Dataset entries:
-------
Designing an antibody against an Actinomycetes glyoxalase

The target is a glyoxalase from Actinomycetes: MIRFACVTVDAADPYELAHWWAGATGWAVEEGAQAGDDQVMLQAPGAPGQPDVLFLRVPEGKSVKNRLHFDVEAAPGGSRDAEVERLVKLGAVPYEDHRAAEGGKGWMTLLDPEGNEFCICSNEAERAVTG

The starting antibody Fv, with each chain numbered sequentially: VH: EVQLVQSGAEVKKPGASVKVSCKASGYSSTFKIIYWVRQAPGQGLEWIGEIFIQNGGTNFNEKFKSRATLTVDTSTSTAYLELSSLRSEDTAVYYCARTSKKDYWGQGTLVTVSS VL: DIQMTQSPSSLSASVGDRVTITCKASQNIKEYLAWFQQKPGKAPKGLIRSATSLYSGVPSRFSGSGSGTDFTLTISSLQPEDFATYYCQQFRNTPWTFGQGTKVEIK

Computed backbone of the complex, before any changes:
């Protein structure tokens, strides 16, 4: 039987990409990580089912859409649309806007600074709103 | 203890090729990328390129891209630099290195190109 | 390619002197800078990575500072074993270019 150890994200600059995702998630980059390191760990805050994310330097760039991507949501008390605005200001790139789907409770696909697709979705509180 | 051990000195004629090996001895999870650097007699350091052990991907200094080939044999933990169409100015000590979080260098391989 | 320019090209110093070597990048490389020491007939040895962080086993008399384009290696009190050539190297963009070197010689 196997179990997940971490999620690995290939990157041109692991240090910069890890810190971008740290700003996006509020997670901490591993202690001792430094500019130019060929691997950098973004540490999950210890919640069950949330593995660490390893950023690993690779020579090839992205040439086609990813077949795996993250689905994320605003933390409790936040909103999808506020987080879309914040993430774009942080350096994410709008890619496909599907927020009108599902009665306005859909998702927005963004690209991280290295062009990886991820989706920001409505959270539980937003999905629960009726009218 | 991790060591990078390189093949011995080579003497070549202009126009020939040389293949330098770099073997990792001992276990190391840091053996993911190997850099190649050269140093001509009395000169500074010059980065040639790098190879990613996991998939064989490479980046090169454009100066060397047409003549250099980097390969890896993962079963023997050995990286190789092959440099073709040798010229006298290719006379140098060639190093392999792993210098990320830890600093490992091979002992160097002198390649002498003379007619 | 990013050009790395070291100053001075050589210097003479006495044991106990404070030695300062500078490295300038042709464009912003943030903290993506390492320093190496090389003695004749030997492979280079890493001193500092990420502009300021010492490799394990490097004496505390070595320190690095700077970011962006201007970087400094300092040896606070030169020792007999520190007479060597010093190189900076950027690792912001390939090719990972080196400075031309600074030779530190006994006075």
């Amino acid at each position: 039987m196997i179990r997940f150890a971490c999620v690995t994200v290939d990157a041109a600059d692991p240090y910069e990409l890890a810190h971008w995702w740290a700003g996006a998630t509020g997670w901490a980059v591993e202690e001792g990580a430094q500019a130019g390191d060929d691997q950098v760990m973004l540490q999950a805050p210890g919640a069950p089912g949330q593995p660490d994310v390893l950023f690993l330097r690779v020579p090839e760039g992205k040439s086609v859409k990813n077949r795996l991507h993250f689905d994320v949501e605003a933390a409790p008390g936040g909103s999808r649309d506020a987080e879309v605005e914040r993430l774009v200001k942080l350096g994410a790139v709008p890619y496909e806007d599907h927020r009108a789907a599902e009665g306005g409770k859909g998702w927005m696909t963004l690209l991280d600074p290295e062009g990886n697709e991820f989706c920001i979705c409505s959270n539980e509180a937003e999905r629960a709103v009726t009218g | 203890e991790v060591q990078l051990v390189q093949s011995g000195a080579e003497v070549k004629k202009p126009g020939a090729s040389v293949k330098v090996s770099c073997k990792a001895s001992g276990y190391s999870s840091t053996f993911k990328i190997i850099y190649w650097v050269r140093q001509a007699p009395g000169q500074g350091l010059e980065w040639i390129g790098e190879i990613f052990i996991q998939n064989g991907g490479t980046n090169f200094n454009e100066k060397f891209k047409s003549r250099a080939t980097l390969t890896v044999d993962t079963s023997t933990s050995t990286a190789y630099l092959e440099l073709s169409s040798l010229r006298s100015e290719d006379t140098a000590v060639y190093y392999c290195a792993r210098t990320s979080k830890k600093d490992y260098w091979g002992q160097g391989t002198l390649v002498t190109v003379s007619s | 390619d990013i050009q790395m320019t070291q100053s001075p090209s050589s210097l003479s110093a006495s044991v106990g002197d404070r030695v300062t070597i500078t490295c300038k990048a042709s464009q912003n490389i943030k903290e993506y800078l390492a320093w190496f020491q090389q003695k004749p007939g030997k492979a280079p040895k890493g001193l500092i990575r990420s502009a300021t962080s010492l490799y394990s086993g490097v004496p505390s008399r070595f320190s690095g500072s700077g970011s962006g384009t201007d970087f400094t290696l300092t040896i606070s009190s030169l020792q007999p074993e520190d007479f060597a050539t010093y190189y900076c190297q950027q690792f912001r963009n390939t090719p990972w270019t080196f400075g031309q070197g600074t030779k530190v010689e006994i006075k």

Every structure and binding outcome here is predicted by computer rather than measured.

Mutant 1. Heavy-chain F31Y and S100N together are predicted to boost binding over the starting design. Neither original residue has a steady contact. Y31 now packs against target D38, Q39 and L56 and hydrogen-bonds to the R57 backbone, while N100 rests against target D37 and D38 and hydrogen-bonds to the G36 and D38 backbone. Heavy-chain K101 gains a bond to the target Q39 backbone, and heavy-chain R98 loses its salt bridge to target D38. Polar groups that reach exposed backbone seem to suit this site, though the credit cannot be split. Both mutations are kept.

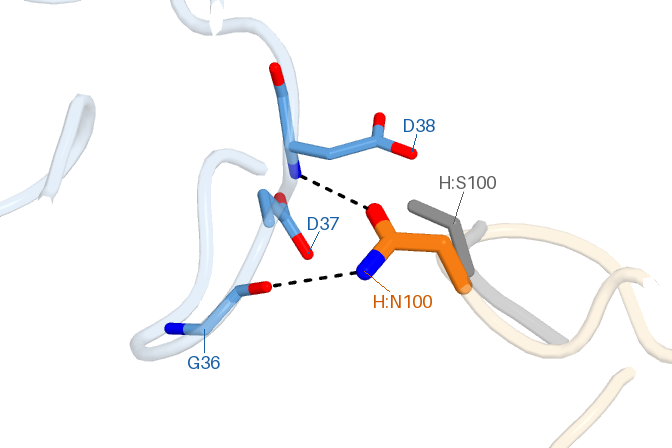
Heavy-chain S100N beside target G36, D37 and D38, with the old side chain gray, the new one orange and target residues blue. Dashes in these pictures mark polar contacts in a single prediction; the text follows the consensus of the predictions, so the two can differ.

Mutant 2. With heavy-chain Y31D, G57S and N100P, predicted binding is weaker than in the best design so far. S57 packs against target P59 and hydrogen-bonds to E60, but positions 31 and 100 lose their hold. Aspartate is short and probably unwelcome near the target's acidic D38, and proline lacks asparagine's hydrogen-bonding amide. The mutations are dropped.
-------
EXERCISE DIRECTIONS »
The task calls for duplicating the data exactly, with no images kept.

RESPONSE TO THIS EXERCISE »
Designing an antibody against an Actinomycetes glyoxalase

The target is a glyoxalase from Actinomycetes: MIRFACVTVDAADPYELAHWWAGATGWAVEEGAQAGDDQVMLQAPGAPGQPDVLFLRVPEGKSVKNRLHFDVEAAPGGSRDAEVERLVKLGAVPYEDHRAAEGGKGWMTLLDPEGNEFCICSNEAERAVTG

The starting antibody Fv, with each chain numbered sequentially: VH: EVQLVQSGAEVKKPGASVKVSCKASGYSSTFKIIYWVRQAPGQGLEWIGEIFIQNGGTNFNEKFKSRATLTVDTSTSTAYLELSSLRSEDTAVYYCARTSKKDYWGQGTLVTVSS VL: DIQMTQSPSSLSASVGDRVTITCKASQNIKEYLAWFQQKPGKAPKGLIRSATSLYSGVPSRFSGSGSGTDFTLTISSLQPEDFATYYCQQFRNTPWTFGQGTKVEIK

Computed backbone of the complex, before any changes:
């Protein structure tokens, strides 16, 4: 039987990409990580089912859409649309806007600074709103 | 203890090729990328390129891209630099290195190109 | 390619002197800078990575500072074993270019 150890994200600059995702998630980059390191760990805050994310330097760039991507949501008390605005200001790139789907409770696909697709979705509180 | 051990000195004629090996001895999870650097007699350091052990991907200094080939044999933990169409100015000590979080260098391989 | 320019090209110093070597990048490389020491007939040895962080086993008399384009290696009190050539190297963009070197010689 196997179990997940971490999620690995290939990157041109692991240090910069890890810190971008740290700003996006509020997670901490591993202690001792430094500019130019060929691997950098973004540490999950210890919640069950949330593995660490390893950023690993690779020579090839992205040439086609990813077949795996993250689905994320605003933390409790936040909103999808506020987080879309914040993430774009942080350096994410709008890619496909599907927020009108599902009665306005859909998702927005963004690209991280290295062009990886991820989706920001409505959270539980937003999905629960009726009218 | 991790060591990078390189093949011995080579003497070549202009126009020939040389293949330098770099073997990792001992276990190391840091053996993911190997850099190649050269140093001509009395000169500074010059980065040639790098190879990613996991998939064989490479980046090169454009100066060397047409003549250099980097390969890896993962079963023997050995990286190789092959440099073709040798010229006298290719006379140098060639190093392999792993210098990320830890600093490992091979002992160097002198390649002498003379007619 | 990013050009790395070291100053001075050589210097003479006495044991106990404070030695300062500078490295300038042709464009912003943030903290993506390492320093190496090389003695004749030997492979280079890493001193500092990420502009300021010492490799394990490097004496505390070595320190690095700077970011962006201007970087400094300092040896606070030169020792007999520190007479060597010093190189900076950027690792912001390939090719990972080196400075031309600074030779530190006994006075």
């Amino acid at each position: 039987m196997i179990r997940f150890a971490c999620v690995t994200v290939d990157a041109a600059d692991p240090y910069e990409l890890a810190h971008w995702w740290a700003g996006a998630t509020g997670w901490a980059v591993e202690e001792g990580a430094q500019a130019g390191d060929d691997q950098v760990m973004l540490q999950a805050p210890g919640a069950p089912g949330q593995p660490d994310v390893l950023f690993l330097r690779v020579p090839e760039g992205k040439s086609v859409k990813n077949r795996l991507h993250f689905d994320v949501e605003a933390a409790p008390g936040g909103s999808r649309d506020a987080e879309v605005e914040r993430l774009v200001k942080l350096g994410a790139v709008p890619y496909e806007d599907h927020r009108a789907a599902e009665g306005g409770k859909g998702w927005m696909t963004l690209l991280d600074p290295e062009g990886n697709e991820f989706c920001i979705c409505s959270n539980e509180a937003e999905r629960a709103v009726t009218g | 203890e991790v060591q990078l051990v390189q093949s011995g000195a080579e003497v070549k004629k202009p126009g020939a090729s040389v293949k330098v090996s770099c073997k990792a001895s001992g276990y190391s999870s840091t053996f993911k990328i190997i850099y190649w650097v050269r140093q001509a007699p009395g000169q500074g350091l010059e980065w040639i390129g790098e190879i990613f052990i996991q998939n064989g991907g490479t980046n090169f200094n454009e100066k060397f891209k047409s003549r250099a080939t980097l390969t890896v044999d993962t079963s023997t933990s050995t990286a190789y630099l092959e440099l073709s169409s040798l010229r006298s100015e290719d006379t140098a000590v060639y190093y392999c290195a792993r210098t990320s979080k830890k600093d490992y260098w091979g002992q160097g391989t002198l390649v002498t190109v003379s007619s | 390619d990013i050009q790395m320019t070291q100053s001075p090209s050589s210097l003479s110093a006495s044991v106990g002197d404070r030695v300062t070597i500078t490295c300038k990048a042709s464009q912003n490389i943030k903290e993506y800078l390492a320093w190496f020491q090389q003695k004749p007939g030997k492979a280079p040895k890493g001193l500092i990575r990420s502009a300021t962080s010492l490799y394990s086993g490097v004496p505390s008399r070595f320190s690095g500072s700077g970011s962006g384009t201007d970087f400094t290696l300092t040896i606070s009190s030169l020792q007999p074993e520190d007479f060597a050539t010093y190189y900076c190297q950027q690792f912001r963009n390939t090719p990972w270019t080196f400075g031309q070197g600074t030779k530190v010689e006994i006075k």

Every structure and binding outcome here is predicted by computer rather than measured.

Mutant 1. Heavy-chain F31Y and S100N together are predicted to boost binding over the starting design. Neither original residue has a steady contact. Y31 now packs against target D38, Q39 and L56 and hydrogen-bonds to the R57 backbone, while N100 rests against target D37 and D38 and hydrogen-bonds to the G36 and D38 backbone. Heavy-chain K101 gains a bond to the target Q39 backbone, and heavy-chain R98 loses its salt bridge to target D38. Polar groups that reach exposed backbone seem to suit this site, though the credit cannot be split. Both mutations are kept.

Heavy-chain S100N beside target G36, D37 and D38, with the old side chain gray, the new one orange and target residues blue. Dashes in these pictures mark polar contacts in a single prediction; the text follows the consensus of the predictions, so the two can differ.

Mutant 2. With heavy-chain Y31D, G57S and N100P, predicted binding is weaker than in the best design so far. S57 packs against target P59 and hydrogen-bonds to E60, but positions 31 and 100 lose their hold. Aspartate is short and probably unwelcome near the target's acidic D38, and proline lacks asparagine's hydrogen-bonding amide. The mutations are dropped.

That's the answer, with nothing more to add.